▶ [Extracted records]:
=======

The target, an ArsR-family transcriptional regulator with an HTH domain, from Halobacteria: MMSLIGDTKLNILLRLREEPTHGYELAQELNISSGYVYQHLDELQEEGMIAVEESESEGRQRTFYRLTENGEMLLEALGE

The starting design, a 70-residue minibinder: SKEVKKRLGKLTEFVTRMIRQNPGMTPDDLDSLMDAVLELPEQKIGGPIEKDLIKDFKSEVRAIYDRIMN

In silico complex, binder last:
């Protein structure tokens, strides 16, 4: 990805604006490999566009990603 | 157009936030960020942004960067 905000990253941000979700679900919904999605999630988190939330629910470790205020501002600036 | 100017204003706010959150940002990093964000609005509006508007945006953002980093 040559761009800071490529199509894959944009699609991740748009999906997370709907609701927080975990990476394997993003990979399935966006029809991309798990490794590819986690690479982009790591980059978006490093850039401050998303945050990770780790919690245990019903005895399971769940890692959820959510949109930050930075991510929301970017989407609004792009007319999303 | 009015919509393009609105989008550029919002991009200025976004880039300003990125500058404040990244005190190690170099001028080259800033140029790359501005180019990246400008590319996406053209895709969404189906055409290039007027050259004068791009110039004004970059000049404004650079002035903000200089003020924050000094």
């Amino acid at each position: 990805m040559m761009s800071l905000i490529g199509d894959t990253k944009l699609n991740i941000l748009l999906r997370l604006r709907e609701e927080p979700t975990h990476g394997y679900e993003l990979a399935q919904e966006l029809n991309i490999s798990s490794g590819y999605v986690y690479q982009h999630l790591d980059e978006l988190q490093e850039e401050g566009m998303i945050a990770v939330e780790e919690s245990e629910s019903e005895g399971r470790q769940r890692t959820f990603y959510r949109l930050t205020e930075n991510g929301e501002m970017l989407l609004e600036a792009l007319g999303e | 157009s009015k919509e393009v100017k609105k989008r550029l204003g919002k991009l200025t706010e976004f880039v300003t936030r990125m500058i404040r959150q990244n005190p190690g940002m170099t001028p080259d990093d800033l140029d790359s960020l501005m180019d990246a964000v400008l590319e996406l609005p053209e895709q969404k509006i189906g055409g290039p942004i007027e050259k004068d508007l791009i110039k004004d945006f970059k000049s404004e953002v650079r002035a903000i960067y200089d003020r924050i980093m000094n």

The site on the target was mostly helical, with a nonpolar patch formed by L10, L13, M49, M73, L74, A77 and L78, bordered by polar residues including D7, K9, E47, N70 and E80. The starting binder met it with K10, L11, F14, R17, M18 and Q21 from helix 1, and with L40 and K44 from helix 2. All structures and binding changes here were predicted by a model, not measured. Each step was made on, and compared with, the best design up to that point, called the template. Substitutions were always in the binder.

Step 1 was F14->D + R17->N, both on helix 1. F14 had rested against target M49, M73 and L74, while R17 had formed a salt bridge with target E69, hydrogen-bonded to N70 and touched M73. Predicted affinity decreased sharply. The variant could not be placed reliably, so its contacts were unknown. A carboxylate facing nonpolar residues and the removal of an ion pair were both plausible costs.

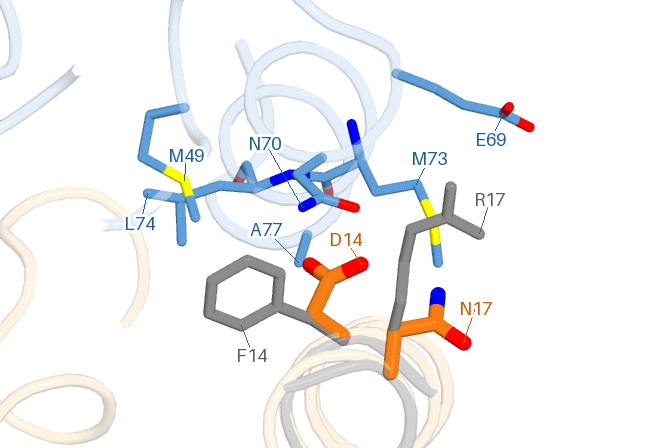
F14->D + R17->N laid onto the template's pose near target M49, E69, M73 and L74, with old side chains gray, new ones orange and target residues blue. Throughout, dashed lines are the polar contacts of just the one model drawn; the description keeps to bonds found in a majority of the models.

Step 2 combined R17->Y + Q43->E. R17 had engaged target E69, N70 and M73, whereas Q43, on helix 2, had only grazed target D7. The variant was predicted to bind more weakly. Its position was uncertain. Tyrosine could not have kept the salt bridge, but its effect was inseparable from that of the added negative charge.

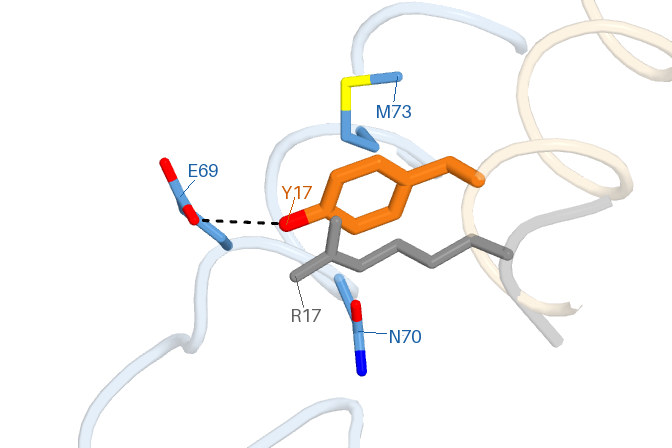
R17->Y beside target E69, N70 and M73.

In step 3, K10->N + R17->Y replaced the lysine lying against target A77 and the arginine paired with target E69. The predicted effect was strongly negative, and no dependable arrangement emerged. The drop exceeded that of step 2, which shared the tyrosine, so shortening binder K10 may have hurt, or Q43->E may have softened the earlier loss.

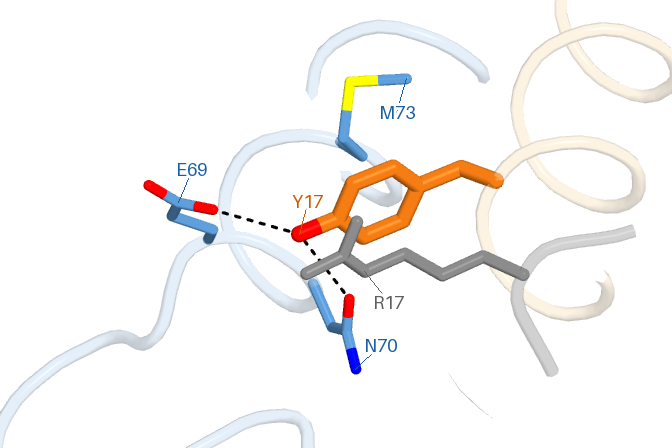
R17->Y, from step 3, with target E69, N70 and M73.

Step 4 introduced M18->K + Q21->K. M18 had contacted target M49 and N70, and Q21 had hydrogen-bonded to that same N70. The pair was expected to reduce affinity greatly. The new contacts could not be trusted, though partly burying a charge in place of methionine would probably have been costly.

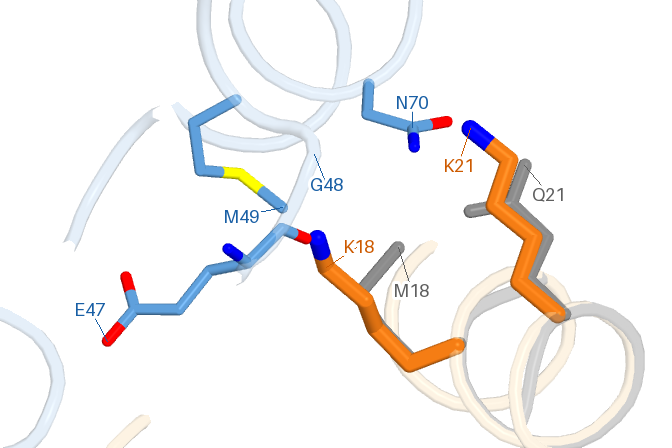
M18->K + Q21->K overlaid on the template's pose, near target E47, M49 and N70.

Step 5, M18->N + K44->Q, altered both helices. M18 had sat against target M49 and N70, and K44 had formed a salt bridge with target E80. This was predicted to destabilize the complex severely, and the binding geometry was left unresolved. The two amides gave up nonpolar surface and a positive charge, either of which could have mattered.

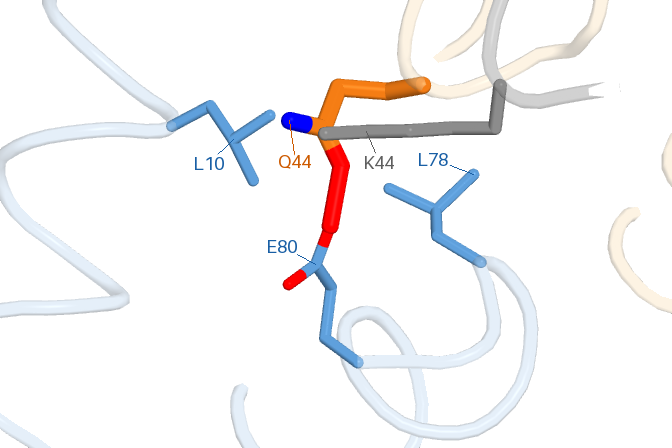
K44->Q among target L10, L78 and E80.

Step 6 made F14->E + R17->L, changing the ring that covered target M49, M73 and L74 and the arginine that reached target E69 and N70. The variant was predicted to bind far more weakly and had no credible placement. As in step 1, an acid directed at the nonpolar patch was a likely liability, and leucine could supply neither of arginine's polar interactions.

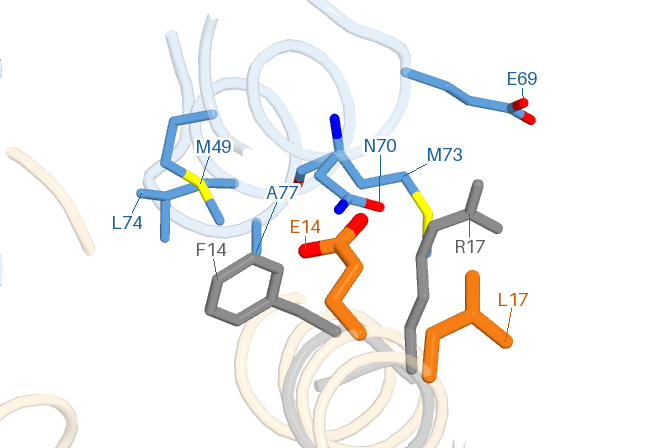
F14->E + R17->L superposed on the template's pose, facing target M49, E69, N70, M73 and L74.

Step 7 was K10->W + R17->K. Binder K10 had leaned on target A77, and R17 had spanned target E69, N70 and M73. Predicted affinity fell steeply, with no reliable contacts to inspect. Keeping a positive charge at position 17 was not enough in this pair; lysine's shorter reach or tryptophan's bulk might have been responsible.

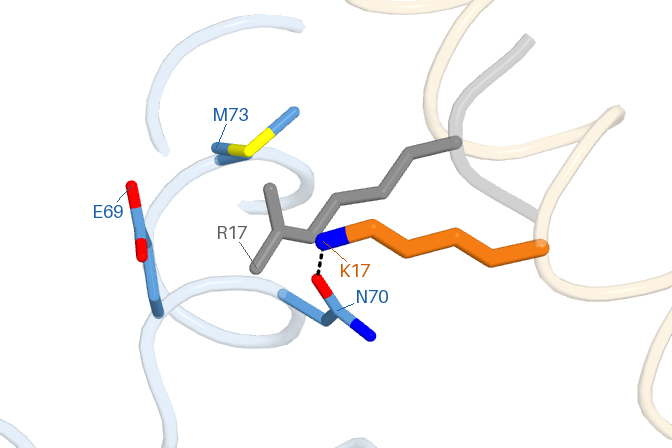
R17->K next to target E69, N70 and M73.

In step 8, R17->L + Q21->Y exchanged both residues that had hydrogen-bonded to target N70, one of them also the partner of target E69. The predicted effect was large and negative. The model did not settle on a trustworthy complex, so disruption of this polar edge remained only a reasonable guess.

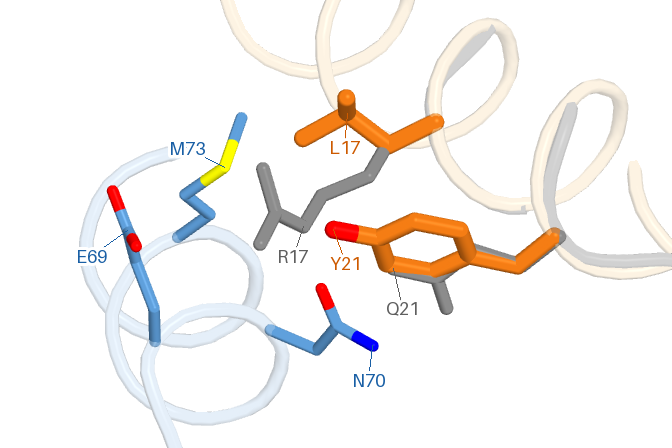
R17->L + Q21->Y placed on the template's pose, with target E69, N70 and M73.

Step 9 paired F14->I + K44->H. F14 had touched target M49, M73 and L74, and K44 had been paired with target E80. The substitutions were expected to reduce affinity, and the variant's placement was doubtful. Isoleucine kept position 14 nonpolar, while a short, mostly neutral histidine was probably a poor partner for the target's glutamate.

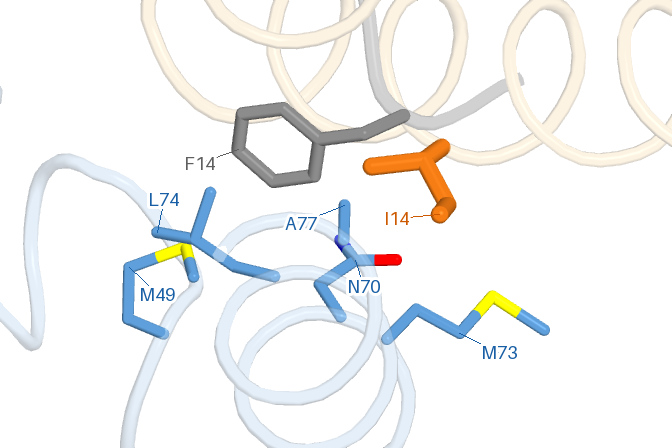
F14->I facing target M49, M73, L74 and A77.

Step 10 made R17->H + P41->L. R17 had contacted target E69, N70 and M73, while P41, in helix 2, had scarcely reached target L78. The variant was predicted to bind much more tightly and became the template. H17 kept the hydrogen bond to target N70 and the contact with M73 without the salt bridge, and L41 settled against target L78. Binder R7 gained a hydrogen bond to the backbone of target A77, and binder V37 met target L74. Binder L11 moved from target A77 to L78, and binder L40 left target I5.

=======

▶ [Exercise directions]: What are the lines in the records above, word for word, from the one containing "Step 5, M18->N" through the one containing "K44->Q among target L10, L78 and E80.", both ends included and pictures left out?

▶ [Result for this exercise]:
Step 5, M18->N + K44->Q, altered both helices. M18 had sat against target M49 and N70, and K44 had formed a salt bridge with target E80. This was predicted to destabilize the complex severely, and the binding geometry was left unresolved. The two amides gave up nonpolar surface and a positive charge, either of which could have mattered.

K44->Q among target L10, L78 and E80.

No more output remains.